Microfilm–227 reels including the Shaker manuscript collections of the Western Reserve Historical Society, New York State Library, New York Public Library, Library of Congress, University of Kentucky. Also included are cathedral records from Manchester, England, the birthplace of Anne Lee.
Maps–210 maps, views and cemetery charts. Many of the maps are 19th century county and state maps showing locations of Shaker communities in various states. Other examples include plans of The Shaker Village of Alfred, Maine, and maps of Shaker land in New Gloucester, Maine.
Oral histories and other sound recordings–19 unique interviews (with typescripts) with Maine Shakers and individuals closely associated with them during this century; numerous taped lectures including ones given at Shaker conferences at the Sabbathday Lake Shaker Community in the 1980s; sermons given by Brother Theodore Johnson in the 1980s.
Music–Numerous recordings of Shakers from the Sabbathday Lake and other Shaker Communities singing traditional Shaker spirituals; recordings of Shakers singing with other musicians; and recordings by non-Shakers performing Shaker songs.
Video cassettes–Contemporary documentaries and broadcasts about the Shakers.
Selected items from our Shaker Collection are cataloged online.
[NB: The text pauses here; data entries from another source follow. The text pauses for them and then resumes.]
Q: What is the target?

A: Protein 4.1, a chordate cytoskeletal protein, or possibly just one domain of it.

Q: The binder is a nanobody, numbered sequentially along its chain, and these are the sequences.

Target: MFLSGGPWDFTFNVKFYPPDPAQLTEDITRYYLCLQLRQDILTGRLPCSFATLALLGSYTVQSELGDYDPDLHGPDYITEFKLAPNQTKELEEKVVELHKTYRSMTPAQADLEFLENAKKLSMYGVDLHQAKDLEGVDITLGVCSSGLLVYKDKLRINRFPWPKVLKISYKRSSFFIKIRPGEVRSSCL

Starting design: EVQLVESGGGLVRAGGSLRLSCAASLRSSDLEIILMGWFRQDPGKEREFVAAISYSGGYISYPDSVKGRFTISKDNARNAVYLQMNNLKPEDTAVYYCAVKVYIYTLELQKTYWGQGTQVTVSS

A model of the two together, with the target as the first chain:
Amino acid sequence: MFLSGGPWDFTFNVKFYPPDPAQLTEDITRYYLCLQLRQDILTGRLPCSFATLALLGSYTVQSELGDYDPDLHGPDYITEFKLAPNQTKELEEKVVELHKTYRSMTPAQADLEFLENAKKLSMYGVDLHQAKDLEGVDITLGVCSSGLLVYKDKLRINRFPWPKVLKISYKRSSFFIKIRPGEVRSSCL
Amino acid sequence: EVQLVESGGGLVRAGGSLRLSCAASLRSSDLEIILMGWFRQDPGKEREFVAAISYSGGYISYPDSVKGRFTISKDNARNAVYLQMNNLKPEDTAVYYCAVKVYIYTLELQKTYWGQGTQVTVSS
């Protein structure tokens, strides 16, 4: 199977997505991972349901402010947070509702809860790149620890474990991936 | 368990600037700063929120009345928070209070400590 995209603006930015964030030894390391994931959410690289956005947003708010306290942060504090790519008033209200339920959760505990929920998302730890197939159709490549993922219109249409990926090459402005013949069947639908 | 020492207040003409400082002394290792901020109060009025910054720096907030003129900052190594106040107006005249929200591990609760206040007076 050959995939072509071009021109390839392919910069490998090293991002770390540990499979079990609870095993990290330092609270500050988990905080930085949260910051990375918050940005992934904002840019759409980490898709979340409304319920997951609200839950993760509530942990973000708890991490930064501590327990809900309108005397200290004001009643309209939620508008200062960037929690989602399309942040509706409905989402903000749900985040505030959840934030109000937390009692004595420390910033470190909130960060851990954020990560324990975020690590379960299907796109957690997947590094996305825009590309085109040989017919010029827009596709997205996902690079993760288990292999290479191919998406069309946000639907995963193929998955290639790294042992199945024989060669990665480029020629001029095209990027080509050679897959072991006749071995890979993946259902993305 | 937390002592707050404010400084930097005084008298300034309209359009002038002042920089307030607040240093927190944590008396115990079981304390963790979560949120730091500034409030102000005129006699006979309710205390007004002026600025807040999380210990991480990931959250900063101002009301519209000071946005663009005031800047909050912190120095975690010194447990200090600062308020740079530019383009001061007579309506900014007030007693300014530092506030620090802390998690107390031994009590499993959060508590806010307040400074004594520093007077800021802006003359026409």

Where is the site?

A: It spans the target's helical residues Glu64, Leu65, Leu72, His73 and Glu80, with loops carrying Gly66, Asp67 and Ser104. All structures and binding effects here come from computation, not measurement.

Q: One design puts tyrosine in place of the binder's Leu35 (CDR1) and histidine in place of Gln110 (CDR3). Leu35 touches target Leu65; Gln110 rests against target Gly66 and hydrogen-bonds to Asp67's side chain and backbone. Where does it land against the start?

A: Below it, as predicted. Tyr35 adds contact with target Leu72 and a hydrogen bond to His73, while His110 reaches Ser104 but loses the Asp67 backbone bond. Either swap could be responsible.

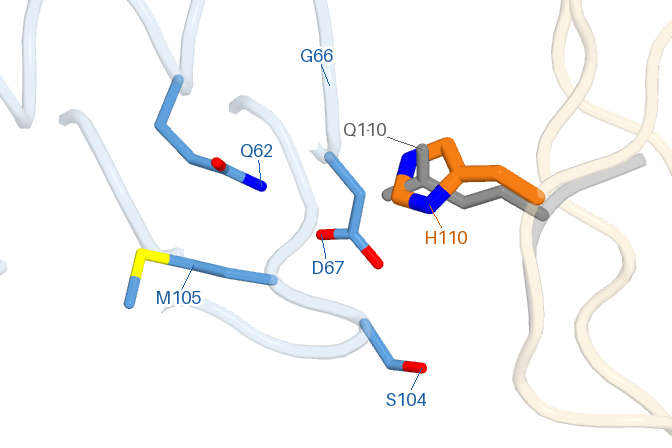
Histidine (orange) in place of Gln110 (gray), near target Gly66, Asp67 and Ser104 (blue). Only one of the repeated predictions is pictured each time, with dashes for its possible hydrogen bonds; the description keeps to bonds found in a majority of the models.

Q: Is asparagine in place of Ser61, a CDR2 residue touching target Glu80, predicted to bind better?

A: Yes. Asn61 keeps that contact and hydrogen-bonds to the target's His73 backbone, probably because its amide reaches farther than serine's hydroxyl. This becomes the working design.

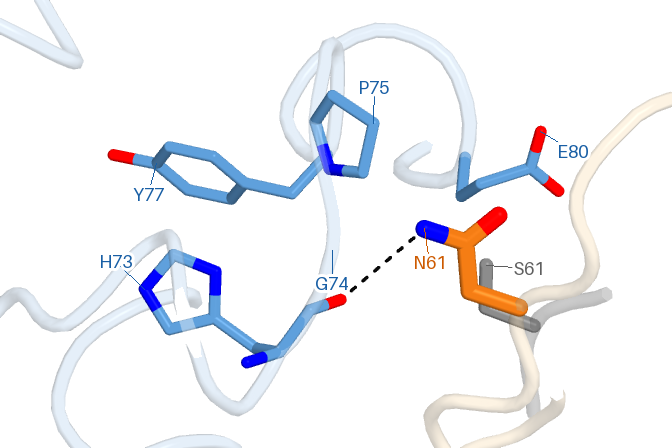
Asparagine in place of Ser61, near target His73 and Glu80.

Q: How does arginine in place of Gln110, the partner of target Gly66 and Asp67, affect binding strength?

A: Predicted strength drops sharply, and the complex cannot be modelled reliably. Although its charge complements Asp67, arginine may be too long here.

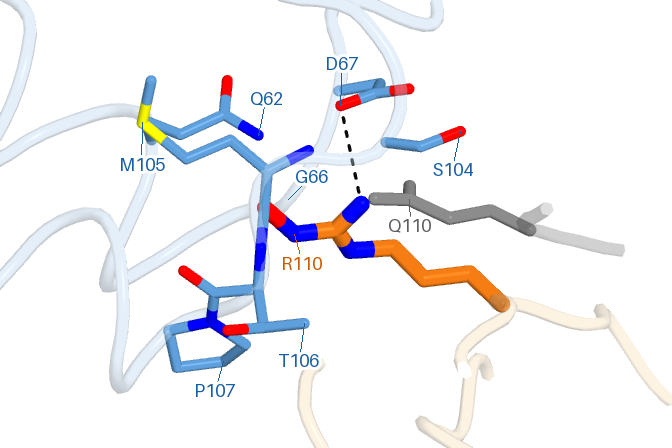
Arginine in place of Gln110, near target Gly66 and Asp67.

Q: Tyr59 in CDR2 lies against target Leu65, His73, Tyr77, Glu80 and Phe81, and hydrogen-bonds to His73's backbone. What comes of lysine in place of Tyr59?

Visit:
Special collections on radical religious groups, on herbal medicine, and on Maine agriculture are maintained in an effort to provide an opportunity for researchers to view the Shakers in context spiritually and socially.
The Radical Collection
This important sub collection of the Shaker Library contains printed material about radical religious sects and communal groups all over the world. The Library has catalogued this material using the Library of Congress subject headings and classification.
Included are materials on the following groups:
FREEWILL BAPTISTS–One of the strongest collections anywhere of books and periodicals on the history of Freewill Baptists. The most complete run available of the Maine Free Will Baptist Repository.
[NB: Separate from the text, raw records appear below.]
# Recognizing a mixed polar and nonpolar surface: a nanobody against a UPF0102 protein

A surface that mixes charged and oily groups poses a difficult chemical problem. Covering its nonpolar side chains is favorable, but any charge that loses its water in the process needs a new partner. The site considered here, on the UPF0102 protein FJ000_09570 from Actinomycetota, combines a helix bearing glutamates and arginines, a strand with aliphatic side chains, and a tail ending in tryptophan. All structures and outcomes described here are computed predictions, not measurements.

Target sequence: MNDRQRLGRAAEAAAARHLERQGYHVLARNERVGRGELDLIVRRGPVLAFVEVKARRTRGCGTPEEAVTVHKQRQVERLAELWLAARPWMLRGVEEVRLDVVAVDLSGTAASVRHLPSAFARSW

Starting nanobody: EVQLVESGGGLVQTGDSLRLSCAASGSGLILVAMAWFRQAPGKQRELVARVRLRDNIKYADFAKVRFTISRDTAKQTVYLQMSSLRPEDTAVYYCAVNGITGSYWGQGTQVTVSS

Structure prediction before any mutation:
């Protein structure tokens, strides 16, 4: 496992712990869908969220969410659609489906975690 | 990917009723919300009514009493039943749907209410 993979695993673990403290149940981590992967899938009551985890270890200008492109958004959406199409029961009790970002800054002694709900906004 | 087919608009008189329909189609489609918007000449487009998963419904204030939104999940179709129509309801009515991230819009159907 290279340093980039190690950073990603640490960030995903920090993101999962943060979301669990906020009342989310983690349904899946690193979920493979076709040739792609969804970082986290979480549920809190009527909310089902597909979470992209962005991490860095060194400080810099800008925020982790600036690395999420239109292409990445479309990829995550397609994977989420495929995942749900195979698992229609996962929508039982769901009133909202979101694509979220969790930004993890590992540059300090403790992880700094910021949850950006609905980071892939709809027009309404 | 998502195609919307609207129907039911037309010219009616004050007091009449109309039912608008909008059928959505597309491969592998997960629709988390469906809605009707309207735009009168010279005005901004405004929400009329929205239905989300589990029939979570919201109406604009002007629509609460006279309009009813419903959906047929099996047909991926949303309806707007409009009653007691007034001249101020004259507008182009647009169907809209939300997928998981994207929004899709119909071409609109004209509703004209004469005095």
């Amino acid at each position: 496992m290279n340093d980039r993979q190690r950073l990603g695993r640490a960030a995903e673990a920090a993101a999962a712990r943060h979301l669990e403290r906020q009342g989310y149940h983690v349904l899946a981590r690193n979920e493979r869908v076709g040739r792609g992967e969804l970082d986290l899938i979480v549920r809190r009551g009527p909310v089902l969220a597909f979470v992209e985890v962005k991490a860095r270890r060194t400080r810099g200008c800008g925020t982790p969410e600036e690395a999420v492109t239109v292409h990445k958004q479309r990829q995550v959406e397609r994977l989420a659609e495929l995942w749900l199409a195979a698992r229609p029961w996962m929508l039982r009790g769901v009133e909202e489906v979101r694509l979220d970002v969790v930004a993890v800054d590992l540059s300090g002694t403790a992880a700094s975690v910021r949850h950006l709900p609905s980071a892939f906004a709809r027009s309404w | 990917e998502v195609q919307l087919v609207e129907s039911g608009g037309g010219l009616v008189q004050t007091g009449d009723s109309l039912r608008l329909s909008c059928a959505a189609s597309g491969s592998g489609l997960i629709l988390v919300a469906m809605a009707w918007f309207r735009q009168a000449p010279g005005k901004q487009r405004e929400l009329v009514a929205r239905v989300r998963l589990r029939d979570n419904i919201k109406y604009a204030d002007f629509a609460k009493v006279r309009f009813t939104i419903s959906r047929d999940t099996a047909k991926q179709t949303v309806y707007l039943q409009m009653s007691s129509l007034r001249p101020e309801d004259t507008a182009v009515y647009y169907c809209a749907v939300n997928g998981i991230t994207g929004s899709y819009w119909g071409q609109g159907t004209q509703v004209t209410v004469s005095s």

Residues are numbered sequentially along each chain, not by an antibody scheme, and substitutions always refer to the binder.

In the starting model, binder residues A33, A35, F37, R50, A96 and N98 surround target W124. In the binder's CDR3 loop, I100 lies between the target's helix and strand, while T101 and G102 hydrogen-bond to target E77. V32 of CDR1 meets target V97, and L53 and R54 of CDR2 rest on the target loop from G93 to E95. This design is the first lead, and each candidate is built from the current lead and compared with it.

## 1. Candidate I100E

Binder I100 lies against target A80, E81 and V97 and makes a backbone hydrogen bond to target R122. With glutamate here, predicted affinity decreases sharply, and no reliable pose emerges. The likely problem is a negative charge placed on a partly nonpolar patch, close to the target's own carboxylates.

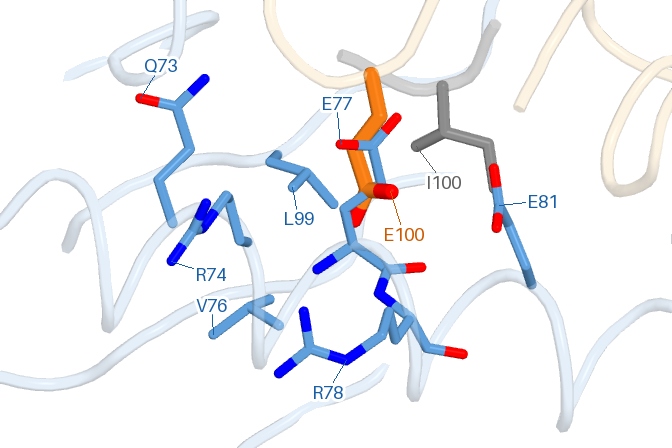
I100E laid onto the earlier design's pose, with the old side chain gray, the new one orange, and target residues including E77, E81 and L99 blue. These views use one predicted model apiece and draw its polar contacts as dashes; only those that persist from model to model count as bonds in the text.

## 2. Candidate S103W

KORESHAN–545 items including periodicals, books, postcards, and membership lists. This is the largest collection of its type outside the Koreshan Community Library at Estero, Florida.
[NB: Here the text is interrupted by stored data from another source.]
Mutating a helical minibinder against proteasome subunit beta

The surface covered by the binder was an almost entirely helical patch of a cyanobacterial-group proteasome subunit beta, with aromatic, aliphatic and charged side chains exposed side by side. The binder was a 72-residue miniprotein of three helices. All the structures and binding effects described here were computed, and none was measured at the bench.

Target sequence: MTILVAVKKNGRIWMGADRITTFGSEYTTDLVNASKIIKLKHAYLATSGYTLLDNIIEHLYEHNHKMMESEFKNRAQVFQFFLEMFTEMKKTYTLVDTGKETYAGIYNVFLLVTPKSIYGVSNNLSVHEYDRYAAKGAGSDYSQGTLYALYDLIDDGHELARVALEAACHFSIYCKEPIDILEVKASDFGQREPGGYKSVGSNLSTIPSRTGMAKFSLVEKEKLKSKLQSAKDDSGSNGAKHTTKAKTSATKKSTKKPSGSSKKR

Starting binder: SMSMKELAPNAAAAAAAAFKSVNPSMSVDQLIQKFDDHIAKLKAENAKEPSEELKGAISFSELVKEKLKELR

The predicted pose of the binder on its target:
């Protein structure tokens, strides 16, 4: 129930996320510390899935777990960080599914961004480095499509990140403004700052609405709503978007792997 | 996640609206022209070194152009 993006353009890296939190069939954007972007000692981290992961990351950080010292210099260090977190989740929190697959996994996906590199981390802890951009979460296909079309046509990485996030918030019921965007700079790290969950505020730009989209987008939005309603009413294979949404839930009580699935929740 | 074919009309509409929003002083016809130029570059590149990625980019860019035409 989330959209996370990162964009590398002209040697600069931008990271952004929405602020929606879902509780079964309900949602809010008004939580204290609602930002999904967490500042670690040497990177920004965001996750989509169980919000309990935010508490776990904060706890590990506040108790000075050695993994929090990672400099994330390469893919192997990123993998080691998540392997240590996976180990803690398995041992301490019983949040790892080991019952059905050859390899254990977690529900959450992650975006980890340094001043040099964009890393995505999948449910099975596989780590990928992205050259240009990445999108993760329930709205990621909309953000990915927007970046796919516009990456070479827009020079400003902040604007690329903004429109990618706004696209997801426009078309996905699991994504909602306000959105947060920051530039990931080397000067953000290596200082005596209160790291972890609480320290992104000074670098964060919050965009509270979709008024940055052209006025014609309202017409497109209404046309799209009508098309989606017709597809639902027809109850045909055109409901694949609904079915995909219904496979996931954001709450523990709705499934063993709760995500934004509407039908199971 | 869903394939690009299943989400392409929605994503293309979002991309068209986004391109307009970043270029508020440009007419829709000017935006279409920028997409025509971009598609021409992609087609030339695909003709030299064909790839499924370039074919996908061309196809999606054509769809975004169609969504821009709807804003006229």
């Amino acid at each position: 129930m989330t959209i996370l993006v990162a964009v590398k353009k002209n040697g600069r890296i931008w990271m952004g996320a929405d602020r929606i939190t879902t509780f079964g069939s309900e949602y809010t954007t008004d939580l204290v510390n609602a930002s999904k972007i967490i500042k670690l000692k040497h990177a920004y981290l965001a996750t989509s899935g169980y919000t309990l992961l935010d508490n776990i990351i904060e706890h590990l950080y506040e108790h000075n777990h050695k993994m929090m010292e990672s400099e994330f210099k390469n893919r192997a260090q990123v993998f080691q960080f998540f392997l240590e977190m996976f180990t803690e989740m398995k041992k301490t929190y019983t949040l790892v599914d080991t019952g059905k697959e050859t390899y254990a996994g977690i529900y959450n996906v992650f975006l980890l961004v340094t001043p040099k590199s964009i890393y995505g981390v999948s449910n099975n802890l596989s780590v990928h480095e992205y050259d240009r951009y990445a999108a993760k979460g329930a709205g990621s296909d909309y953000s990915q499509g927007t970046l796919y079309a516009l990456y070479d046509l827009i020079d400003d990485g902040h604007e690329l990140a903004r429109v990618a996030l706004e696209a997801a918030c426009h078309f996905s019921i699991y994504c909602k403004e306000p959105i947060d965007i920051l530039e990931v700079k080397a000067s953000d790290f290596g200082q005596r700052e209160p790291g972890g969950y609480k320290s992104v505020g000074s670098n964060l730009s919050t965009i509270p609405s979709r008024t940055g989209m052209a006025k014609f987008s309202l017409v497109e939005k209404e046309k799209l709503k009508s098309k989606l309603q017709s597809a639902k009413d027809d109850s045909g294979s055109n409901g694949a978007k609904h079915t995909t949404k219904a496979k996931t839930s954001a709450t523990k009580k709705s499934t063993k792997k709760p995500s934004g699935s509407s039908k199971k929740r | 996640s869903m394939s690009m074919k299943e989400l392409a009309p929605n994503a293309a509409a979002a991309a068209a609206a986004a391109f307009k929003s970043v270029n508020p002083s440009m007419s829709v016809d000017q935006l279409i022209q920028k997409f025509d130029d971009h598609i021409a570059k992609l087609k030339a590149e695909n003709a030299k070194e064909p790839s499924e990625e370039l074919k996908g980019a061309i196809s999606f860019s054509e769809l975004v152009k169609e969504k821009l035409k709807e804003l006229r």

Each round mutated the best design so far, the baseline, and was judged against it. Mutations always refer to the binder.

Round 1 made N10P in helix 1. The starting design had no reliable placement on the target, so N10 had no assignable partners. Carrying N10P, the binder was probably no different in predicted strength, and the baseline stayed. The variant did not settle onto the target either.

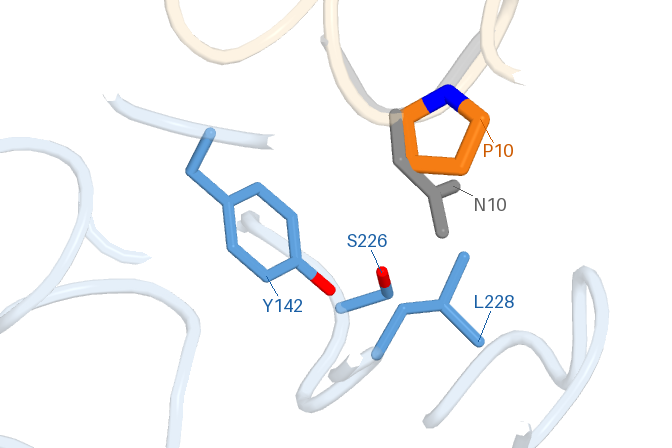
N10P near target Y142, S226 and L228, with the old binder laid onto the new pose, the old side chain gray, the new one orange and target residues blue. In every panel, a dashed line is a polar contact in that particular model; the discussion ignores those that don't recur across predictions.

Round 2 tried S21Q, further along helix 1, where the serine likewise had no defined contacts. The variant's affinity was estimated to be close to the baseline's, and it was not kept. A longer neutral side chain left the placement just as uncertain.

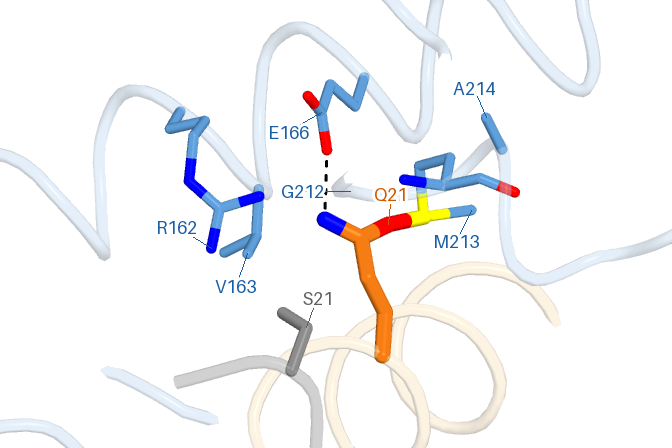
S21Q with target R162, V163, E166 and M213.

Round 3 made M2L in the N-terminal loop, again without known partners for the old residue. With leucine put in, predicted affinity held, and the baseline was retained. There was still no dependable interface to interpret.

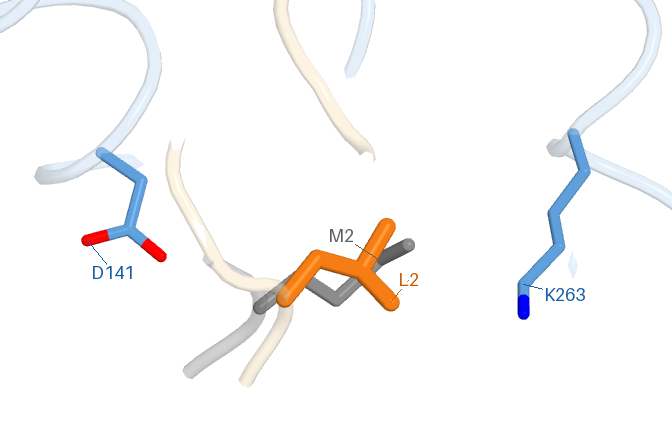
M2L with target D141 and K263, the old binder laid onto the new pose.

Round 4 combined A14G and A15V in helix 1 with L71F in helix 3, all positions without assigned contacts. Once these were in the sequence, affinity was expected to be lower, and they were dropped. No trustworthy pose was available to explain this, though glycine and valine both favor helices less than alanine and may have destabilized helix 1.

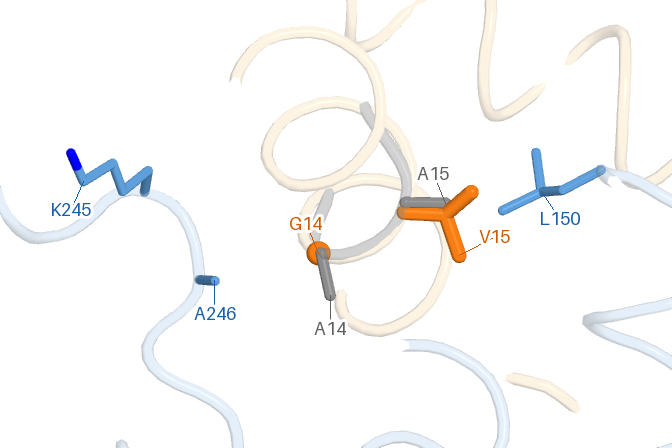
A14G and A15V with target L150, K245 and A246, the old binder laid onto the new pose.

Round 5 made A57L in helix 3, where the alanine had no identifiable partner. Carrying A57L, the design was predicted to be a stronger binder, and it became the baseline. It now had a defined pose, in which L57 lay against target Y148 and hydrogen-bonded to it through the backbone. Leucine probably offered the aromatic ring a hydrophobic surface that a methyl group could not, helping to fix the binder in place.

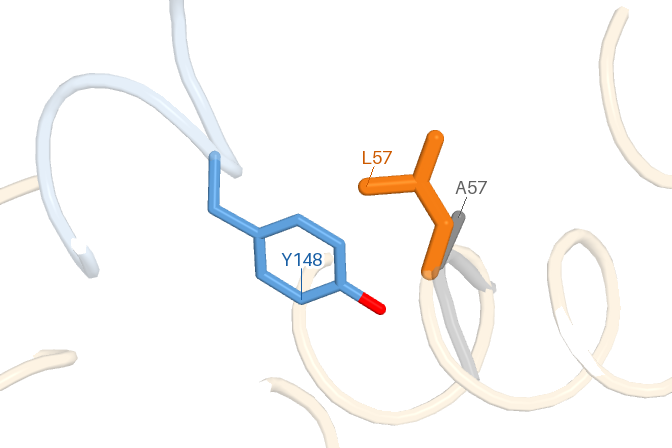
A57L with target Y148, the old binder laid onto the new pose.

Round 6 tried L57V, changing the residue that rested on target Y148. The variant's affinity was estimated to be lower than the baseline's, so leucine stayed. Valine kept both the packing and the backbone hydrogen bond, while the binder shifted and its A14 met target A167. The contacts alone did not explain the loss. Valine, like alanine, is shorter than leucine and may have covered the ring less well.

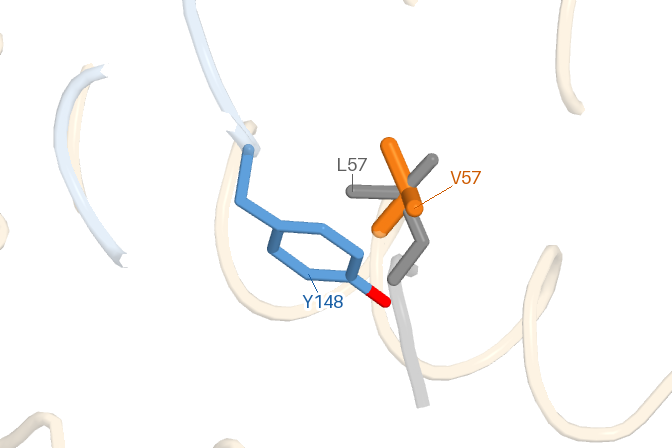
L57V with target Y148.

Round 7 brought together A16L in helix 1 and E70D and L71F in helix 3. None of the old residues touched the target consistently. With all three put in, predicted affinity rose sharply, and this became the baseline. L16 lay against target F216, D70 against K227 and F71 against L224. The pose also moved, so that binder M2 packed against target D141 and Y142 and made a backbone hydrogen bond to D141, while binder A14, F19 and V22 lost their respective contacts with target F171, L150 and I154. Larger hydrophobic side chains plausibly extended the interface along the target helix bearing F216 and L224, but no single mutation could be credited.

SOUTHCOTTIAN–Followers of Joanna Southcott, “messenger and prophet.” Includes Christian Israelites, Ashton-Under-Lyne, England; Christian Israelites, Sydney, Australia; New and Latter Day House of Israel, London, England and other splinter groups. The strongest portion of this collection reflects Christian Israelite activity in Benton Harbor, Michigan. Manuscripts and published material are included.
JERUSALEM COMMUNITY–Founded by Jemima Wilkinson in New York State. Includes many issues of the Publick Universal Friend; copies of 90% of the manuscript holdings of Cornell University; many imprints.
ONEIDA–20 books, several issues of the Oneida Circular; manuscripts.
RELIGIOUS SOCIETY OF FRIENDS–QUAKERS; 250 volumes written by and about Quakers in Great Britain and the United States.
BISHOP HILL, CHRISTIAN SCIENCE, SWEDENBORG, FRUITLANDS, MUGGLETONIANS, HARMONY, EPHRATA, NEW LLANO, OWENITES, HUTTERITES, ZOAR, PANACEA SOCIETY, ETC.–Numerous imprints and some manuscript references. In addition, there are nearly one hundred volumes which serve as encyclopedias describing many other efforts in both spiritual and communal realms.
Herbal Medicine & Maine Agriculture
To view in context the Shaker interest in herbal medicine, the Library holds 19th century volumes reflecting Thomsonian medicinal practices and other medical advice of the period. Rare books on Maine and agriculture provide additional context for the experience of the Maine Shakers.